**Task description**
Could you write out, exactly and with no pictures, every line from the one containing "## Trial 1: Positions 29, 33, 57 and 98" through the last line of the entries?

□ □ □

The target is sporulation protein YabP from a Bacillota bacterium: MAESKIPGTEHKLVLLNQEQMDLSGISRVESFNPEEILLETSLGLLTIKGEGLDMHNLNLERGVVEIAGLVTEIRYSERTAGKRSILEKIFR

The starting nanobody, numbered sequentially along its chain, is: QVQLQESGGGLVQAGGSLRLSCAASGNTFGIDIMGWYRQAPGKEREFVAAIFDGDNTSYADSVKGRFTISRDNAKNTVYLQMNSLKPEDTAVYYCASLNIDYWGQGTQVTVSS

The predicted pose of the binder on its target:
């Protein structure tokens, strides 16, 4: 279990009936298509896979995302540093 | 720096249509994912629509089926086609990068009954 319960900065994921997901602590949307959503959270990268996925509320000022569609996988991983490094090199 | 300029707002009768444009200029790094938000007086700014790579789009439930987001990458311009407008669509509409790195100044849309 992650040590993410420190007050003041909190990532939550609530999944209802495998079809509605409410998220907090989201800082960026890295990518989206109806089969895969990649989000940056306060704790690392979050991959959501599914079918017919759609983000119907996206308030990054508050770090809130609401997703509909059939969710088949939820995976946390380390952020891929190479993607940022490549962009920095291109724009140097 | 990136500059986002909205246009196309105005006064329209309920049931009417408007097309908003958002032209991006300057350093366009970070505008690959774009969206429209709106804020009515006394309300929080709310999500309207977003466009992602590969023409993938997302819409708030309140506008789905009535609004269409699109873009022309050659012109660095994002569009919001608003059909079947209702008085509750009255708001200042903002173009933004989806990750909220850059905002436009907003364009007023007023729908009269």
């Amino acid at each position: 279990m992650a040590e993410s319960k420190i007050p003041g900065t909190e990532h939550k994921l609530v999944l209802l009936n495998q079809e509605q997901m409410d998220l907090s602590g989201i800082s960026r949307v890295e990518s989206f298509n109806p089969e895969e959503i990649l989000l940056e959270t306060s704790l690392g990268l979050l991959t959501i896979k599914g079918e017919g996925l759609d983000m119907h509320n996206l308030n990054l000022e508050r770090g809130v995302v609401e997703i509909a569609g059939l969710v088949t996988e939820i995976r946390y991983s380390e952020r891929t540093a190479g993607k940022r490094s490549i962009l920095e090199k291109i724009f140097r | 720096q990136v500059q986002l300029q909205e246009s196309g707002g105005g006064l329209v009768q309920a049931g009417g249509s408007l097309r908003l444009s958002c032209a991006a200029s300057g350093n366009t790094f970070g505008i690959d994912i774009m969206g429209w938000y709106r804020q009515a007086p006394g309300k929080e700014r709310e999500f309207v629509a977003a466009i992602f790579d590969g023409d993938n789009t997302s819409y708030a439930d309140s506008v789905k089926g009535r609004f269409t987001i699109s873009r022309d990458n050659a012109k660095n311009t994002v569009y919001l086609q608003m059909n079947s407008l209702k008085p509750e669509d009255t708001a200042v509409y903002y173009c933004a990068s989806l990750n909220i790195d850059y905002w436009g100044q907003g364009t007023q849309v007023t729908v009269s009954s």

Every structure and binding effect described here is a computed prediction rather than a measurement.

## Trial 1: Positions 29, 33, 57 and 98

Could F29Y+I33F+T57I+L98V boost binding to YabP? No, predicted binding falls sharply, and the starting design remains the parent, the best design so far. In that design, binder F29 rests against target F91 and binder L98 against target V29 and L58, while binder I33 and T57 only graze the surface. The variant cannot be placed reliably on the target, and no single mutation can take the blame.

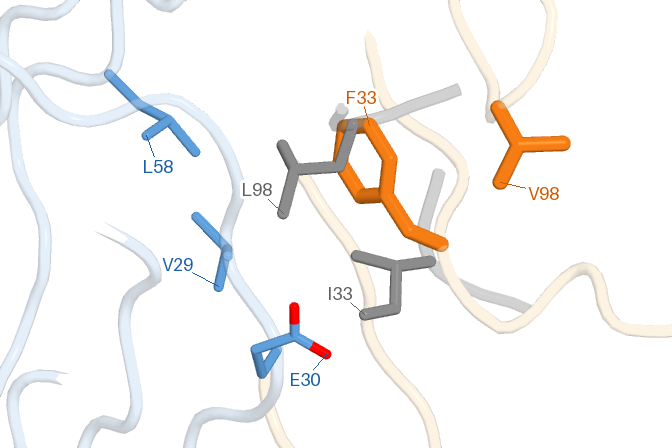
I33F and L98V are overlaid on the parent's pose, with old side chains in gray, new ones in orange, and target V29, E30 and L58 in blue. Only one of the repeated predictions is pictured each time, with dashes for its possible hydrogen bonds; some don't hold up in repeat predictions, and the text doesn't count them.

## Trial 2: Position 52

□ □ □

**Task solution**
## Trial 1: Positions 29, 33, 57 and 98

Could F29Y+I33F+T57I+L98V boost binding to YabP? No, predicted binding falls sharply, and the starting design remains the parent, the best design so far. In that design, binder F29 rests against target F91 and binder L98 against target V29 and L58, while binder I33 and T57 only graze the surface. The variant cannot be placed reliably on the target, and no single mutation can take the blame.

I33F and L98V are overlaid on the parent's pose, with old side chains in gray, new ones in orange, and target V29, E30 and L58 in blue. Only one of the repeated predictions is pictured each time, with dashes for its possible hydrogen bonds; some don't hold up in repeat predictions, and the text doesn't count them.

## Trial 2: Position 52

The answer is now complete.